[Stored dataset items]
= = = =

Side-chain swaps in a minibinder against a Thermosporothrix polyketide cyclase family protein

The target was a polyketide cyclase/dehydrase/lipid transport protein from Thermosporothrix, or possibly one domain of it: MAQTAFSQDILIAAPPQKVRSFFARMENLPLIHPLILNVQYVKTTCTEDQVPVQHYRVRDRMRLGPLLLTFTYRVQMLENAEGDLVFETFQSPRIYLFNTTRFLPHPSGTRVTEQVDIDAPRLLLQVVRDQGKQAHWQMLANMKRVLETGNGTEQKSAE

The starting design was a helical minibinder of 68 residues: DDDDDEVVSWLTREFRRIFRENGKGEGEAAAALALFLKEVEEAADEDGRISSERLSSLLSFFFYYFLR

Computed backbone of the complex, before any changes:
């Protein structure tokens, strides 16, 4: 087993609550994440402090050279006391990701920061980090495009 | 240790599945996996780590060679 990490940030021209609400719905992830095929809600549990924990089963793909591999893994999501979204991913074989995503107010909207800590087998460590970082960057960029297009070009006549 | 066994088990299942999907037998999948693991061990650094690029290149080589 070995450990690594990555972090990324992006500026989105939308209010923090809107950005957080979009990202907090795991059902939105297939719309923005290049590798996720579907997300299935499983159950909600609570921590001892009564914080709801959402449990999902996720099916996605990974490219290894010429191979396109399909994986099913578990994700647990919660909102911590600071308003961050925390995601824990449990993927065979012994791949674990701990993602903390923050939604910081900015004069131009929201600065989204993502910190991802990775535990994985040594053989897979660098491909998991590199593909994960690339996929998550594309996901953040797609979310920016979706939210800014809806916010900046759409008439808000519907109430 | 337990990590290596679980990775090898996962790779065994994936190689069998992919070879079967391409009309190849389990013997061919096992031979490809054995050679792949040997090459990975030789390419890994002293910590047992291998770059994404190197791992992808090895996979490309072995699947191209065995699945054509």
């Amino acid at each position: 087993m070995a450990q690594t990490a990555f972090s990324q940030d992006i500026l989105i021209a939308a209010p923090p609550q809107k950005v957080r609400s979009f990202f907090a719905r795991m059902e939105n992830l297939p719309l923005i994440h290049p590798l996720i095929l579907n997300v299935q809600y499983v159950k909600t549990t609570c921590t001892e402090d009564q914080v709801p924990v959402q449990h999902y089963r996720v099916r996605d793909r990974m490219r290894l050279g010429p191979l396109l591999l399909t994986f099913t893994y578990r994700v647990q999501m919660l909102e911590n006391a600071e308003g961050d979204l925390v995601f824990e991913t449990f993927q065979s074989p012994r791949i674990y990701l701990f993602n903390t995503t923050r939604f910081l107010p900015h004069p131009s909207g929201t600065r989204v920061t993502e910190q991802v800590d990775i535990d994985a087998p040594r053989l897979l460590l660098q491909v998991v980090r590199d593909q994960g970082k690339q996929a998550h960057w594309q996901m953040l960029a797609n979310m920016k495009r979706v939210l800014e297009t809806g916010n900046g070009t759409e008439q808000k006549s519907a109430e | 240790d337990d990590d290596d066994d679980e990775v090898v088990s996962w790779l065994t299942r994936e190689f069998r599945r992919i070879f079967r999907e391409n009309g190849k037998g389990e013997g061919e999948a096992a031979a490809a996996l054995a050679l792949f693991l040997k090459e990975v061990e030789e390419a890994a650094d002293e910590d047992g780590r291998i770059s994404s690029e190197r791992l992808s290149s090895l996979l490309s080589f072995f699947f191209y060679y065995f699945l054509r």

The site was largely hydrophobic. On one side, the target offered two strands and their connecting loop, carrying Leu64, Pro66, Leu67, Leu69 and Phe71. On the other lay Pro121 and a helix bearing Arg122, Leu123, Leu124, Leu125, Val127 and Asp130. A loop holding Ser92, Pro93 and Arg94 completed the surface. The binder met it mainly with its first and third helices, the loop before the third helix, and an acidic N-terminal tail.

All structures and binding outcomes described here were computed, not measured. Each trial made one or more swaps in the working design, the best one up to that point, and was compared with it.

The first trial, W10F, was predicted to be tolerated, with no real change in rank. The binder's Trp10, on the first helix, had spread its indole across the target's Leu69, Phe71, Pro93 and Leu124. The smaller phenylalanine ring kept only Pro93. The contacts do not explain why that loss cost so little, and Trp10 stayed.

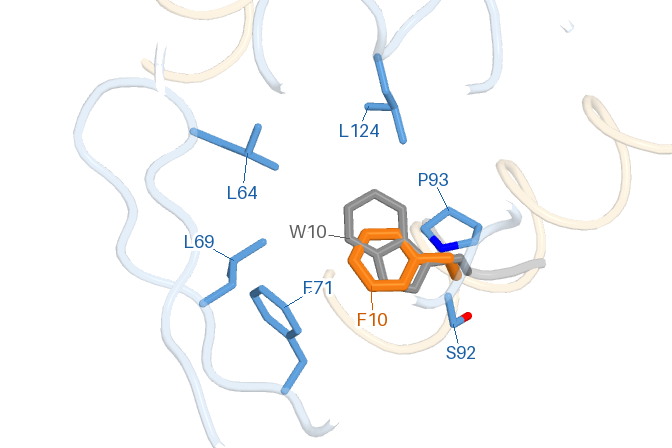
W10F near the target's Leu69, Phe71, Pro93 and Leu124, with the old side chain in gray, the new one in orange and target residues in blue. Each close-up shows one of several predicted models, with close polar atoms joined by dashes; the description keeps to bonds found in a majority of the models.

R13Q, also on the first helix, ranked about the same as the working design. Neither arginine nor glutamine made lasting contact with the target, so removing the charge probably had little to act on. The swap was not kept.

= = = =

Could the entries above be written out word for word, pictures excluded?

Side-chain swaps in a minibinder against a Thermosporothrix polyketide cyclase family protein

The target was a polyketide cyclase/dehydrase/lipid transport protein from Thermosporothrix, or possibly one domain of it: MAQTAFSQDILIAAPPQKVRSFFARMENLPLIHPLILNVQYVKTTCTEDQVPVQHYRVRDRMRLGPLLLTFTYRVQMLENAEGDLVFETFQSPRIYLFNTTRFLPHPSGTRVTEQVDIDAPRLLLQVVRDQGKQAHWQMLANMKRVLETGNGTEQKSAE

The starting design was a helical minibinder of 68 residues: DDDDDEVVSWLTREFRRIFRENGKGEGEAAAALALFLKEVEEAADEDGRISSERLSSLLSFFFYYFLR

Computed backbone of the complex, before any changes:
């Protein structure tokens, strides 16, 4: 087993609550994440402090050279006391990701920061980090495009 | 240790599945996996780590060679 990490940030021209609400719905992830095929809600549990924990089963793909591999893994999501979204991913074989995503107010909207800590087998460590970082960057960029297009070009006549 | 066994088990299942999907037998999948693991061990650094690029290149080589 070995450990690594990555972090990324992006500026989105939308209010923090809107950005957080979009990202907090795991059902939105297939719309923005290049590798996720579907997300299935499983159950909600609570921590001892009564914080709801959402449990999902996720099916996605990974490219290894010429191979396109399909994986099913578990994700647990919660909102911590600071308003961050925390995601824990449990993927065979012994791949674990701990993602903390923050939604910081900015004069131009929201600065989204993502910190991802990775535990994985040594053989897979660098491909998991590199593909994960690339996929998550594309996901953040797609979310920016979706939210800014809806916010900046759409008439808000519907109430 | 337990990590290596679980990775090898996962790779065994994936190689069998992919070879079967391409009309190849389990013997061919096992031979490809054995050679792949040997090459990975030789390419890994002293910590047992291998770059994404190197791992992808090895996979490309072995699947191209065995699945054509």
């Amino acid at each position: 087993m070995a450990q690594t990490a990555f972090s990324q940030d992006i500026l989105i021209a939308a209010p923090p609550q809107k950005v957080r609400s979009f990202f907090a719905r795991m059902e939105n992830l297939p719309l923005i994440h290049p590798l996720i095929l579907n997300v299935q809600y499983v159950k909600t549990t609570c921590t001892e402090d009564q914080v709801p924990v959402q449990h999902y089963r996720v099916r996605d793909r990974m490219r290894l050279g010429p191979l396109l591999l399909t994986f099913t893994y578990r994700v647990q999501m919660l909102e911590n006391a600071e308003g961050d979204l925390v995601f824990e991913t449990f993927q065979s074989p012994r791949i674990y990701l701990f993602n903390t995503t923050r939604f910081l107010p900015h004069p131009s909207g929201t600065r989204v920061t993502e910190q991802v800590d990775i535990d994985a087998p040594r053989l897979l460590l660098q491909v998991v980090r590199d593909q994960g970082k690339q996929a998550h960057w594309q996901m953040l960029a797609n979310m920016k495009r979706v939210l800014e297009t809806g916010n900046g070009t759409e008439q808000k006549s519907a109430e | 240790d337990d990590d290596d066994d679980e990775v090898v088990s996962w790779l065994t299942r994936e190689f069998r599945r992919i070879f079967r999907e391409n009309g190849k037998g389990e013997g061919e999948a096992a031979a490809a996996l054995a050679l792949f693991l040997k090459e990975v061990e030789e390419a890994a650094d002293e910590d047992g780590r291998i770059s994404s690029e190197r791992l992808s290149s090895l996979l490309s080589f072995f699947f191209y060679y065995f699945l054509r």

The site was largely hydrophobic. On one side, the target offered two strands and their connecting loop, carrying Leu64, Pro66, Leu67, Leu69 and Phe71. On the other lay Pro121 and a helix bearing Arg122, Leu123, Leu124, Leu125, Val127 and Asp130. A loop holding Ser92, Pro93 and Arg94 completed the surface. The binder met it mainly with its first and third helices, the loop before the third helix, and an acidic N-terminal tail.

All structures and binding outcomes described here were computed, not measured. Each trial made one or more swaps in the working design, the best one up to that point, and was compared with it.

The first trial, W10F, was predicted to be tolerated, with no real change in rank. The binder's Trp10, on the first helix, had spread its indole across the target's Leu69, Phe71, Pro93 and Leu124. The smaller phenylalanine ring kept only Pro93. The contacts do not explain why that loss cost so little, and Trp10 stayed.

W10F near the target's Leu69, Phe71, Pro93 and Leu124, with the old side chain in gray, the new one in orange and target residues in blue. Each close-up shows one of several predicted models, with close polar atoms joined by dashes; the description keeps to bonds found in a majority of the models.

R13Q, also on the first helix, ranked about the same as the working design. Neither arginine nor glutamine made lasting contact with the target, so removing the charge probably had little to act on. The swap was not kept.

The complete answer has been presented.